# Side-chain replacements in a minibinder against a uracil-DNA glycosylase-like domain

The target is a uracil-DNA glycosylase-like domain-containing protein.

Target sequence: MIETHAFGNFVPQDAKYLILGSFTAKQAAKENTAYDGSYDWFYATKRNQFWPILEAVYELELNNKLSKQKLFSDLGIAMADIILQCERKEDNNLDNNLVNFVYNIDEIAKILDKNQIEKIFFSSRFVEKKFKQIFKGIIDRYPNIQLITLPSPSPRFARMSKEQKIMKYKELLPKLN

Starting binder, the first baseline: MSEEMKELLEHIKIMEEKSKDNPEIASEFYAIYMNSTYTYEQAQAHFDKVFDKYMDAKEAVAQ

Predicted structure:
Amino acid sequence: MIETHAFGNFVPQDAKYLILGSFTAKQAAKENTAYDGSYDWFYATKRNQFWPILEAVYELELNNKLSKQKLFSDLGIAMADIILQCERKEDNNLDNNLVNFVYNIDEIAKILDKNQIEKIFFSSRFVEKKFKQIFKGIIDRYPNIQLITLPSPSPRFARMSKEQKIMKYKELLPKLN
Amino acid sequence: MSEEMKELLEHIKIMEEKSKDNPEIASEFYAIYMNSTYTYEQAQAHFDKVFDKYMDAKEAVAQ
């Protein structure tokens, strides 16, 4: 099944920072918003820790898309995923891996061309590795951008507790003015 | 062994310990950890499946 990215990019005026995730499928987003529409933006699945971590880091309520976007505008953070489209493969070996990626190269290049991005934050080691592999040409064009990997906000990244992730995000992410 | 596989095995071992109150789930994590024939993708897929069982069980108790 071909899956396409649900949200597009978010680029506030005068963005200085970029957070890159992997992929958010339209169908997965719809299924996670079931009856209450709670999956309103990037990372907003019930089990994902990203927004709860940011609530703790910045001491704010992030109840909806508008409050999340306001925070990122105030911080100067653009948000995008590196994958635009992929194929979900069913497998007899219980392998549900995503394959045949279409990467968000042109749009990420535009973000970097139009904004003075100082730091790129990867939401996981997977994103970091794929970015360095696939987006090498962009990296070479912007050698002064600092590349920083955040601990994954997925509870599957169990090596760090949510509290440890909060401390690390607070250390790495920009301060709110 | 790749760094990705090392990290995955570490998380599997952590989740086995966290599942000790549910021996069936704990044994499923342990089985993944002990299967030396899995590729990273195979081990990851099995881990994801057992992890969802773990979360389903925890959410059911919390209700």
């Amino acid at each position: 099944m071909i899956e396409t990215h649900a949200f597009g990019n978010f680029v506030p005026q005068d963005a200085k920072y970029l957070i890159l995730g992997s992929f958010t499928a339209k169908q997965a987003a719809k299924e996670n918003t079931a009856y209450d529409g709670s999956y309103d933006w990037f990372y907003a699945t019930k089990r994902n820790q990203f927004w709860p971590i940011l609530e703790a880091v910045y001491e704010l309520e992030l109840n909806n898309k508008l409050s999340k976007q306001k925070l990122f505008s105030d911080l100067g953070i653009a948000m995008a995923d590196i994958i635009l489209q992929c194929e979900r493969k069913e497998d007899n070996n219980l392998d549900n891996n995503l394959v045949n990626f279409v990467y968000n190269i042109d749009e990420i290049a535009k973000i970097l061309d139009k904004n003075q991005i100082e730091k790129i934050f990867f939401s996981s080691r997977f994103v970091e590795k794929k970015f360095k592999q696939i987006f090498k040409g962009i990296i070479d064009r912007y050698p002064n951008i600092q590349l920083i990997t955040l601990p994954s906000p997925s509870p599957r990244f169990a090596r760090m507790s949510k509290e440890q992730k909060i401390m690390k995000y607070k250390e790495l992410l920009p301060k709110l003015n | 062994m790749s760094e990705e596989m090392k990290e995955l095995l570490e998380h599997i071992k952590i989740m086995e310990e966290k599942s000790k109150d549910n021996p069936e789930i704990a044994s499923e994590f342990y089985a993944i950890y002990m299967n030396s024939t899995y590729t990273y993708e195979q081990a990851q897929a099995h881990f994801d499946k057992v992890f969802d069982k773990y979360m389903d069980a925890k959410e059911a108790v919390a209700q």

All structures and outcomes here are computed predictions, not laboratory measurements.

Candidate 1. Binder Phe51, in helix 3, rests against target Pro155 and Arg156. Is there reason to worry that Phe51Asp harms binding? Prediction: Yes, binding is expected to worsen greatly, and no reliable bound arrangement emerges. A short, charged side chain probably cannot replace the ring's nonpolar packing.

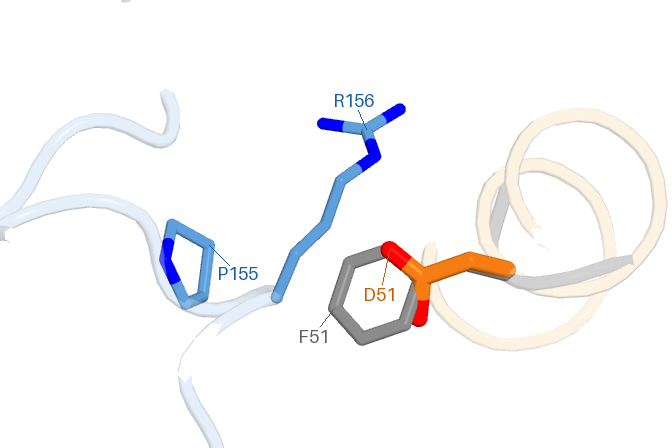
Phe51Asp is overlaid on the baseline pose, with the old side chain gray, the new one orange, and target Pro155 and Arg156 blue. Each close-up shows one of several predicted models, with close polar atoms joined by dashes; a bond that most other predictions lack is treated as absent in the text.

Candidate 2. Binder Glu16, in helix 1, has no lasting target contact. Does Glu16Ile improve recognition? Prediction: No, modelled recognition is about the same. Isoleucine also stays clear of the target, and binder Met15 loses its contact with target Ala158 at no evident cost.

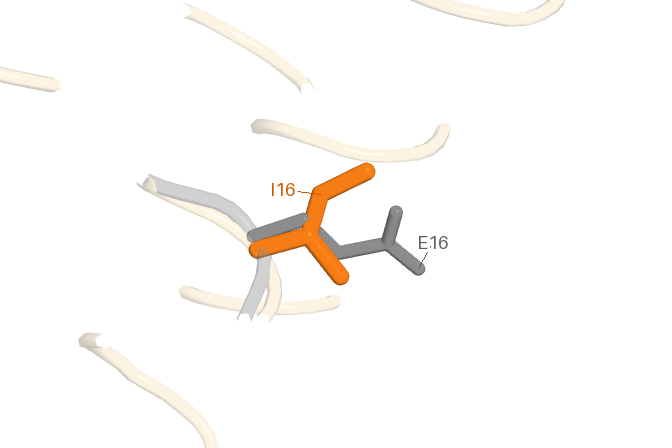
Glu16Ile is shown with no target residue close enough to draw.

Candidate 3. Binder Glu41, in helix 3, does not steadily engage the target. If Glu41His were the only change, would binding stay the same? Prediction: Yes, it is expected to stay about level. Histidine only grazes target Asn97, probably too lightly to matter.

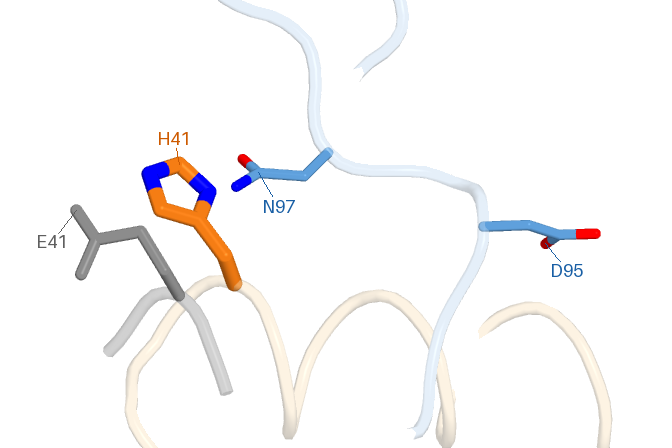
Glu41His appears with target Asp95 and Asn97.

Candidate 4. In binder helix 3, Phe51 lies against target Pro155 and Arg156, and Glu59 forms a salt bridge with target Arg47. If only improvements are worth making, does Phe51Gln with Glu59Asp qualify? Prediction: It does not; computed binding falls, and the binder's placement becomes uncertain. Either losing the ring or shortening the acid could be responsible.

────────────────────

▶ About this exercise: In the entries, some lines may contain the word "helix". Give how many do, as a number by itself.

▶ Result of this task: 4